For the word "Repeated", count the lines of the records that hold it, and give only that number.

╔══

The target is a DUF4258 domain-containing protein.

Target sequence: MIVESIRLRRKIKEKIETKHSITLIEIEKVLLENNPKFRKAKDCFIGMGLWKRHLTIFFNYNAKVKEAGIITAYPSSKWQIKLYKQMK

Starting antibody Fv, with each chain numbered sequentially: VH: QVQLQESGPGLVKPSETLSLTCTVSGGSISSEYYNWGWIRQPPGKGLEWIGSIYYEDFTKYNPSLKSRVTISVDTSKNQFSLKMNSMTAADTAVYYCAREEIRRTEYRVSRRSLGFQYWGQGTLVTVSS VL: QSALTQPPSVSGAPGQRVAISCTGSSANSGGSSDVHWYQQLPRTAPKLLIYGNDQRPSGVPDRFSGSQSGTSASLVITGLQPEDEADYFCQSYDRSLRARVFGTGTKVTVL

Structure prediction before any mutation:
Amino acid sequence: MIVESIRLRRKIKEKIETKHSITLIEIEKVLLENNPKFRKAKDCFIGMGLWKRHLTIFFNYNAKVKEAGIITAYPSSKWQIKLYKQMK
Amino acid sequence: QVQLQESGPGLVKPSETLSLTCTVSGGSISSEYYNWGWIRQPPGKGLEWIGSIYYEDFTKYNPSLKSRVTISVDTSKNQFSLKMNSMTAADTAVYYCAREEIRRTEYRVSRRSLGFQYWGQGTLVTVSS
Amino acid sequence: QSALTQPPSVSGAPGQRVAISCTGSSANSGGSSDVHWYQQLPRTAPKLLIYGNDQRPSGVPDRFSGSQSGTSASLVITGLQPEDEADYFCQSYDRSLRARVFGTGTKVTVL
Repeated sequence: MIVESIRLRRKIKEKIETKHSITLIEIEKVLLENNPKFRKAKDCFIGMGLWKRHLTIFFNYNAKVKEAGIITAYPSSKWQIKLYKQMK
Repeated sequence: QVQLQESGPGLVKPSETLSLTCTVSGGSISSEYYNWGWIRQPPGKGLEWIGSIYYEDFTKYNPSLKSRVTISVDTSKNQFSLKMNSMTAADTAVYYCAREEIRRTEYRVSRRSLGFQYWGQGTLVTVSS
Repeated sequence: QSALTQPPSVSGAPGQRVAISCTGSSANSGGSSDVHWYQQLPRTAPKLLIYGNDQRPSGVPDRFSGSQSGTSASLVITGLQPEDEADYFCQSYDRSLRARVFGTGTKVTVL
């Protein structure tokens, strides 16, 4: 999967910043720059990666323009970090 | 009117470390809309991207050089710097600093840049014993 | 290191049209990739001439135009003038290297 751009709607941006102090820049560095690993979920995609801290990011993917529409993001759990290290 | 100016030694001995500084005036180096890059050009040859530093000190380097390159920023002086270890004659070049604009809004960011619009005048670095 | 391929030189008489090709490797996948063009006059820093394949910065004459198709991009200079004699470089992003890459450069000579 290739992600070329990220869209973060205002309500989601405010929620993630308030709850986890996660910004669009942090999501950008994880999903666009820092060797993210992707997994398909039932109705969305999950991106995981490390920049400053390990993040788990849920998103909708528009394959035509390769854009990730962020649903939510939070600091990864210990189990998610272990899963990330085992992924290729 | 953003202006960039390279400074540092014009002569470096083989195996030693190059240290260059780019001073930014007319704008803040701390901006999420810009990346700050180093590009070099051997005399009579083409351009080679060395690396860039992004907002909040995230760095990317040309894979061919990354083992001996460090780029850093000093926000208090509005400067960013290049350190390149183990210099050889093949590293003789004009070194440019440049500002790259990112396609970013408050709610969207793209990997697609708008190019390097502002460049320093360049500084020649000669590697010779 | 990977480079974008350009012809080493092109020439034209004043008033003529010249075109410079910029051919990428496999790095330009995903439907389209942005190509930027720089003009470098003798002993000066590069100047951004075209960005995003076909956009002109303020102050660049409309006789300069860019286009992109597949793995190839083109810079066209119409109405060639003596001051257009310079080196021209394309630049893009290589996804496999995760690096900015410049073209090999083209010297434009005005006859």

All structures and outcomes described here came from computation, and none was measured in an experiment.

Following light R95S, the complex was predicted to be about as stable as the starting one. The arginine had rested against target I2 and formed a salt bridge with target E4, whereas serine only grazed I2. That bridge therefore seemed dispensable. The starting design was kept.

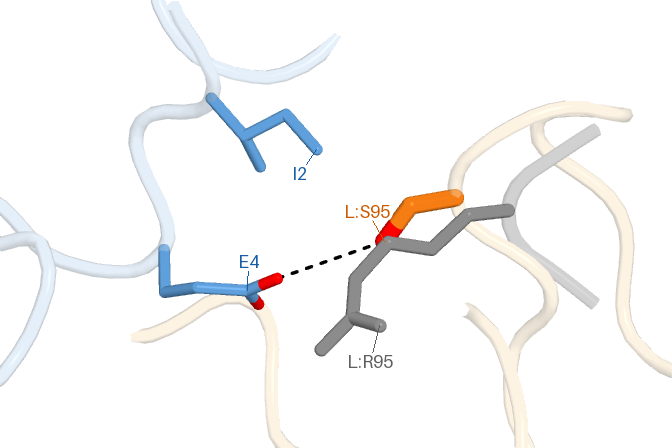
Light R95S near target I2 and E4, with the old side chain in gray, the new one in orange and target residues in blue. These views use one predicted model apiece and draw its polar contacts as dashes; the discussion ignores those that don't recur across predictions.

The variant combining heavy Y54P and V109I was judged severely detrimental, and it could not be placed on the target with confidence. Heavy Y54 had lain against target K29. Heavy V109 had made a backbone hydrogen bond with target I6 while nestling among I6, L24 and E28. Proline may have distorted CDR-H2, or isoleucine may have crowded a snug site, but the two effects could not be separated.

╚══

> [WRITTEN ANSWER] 3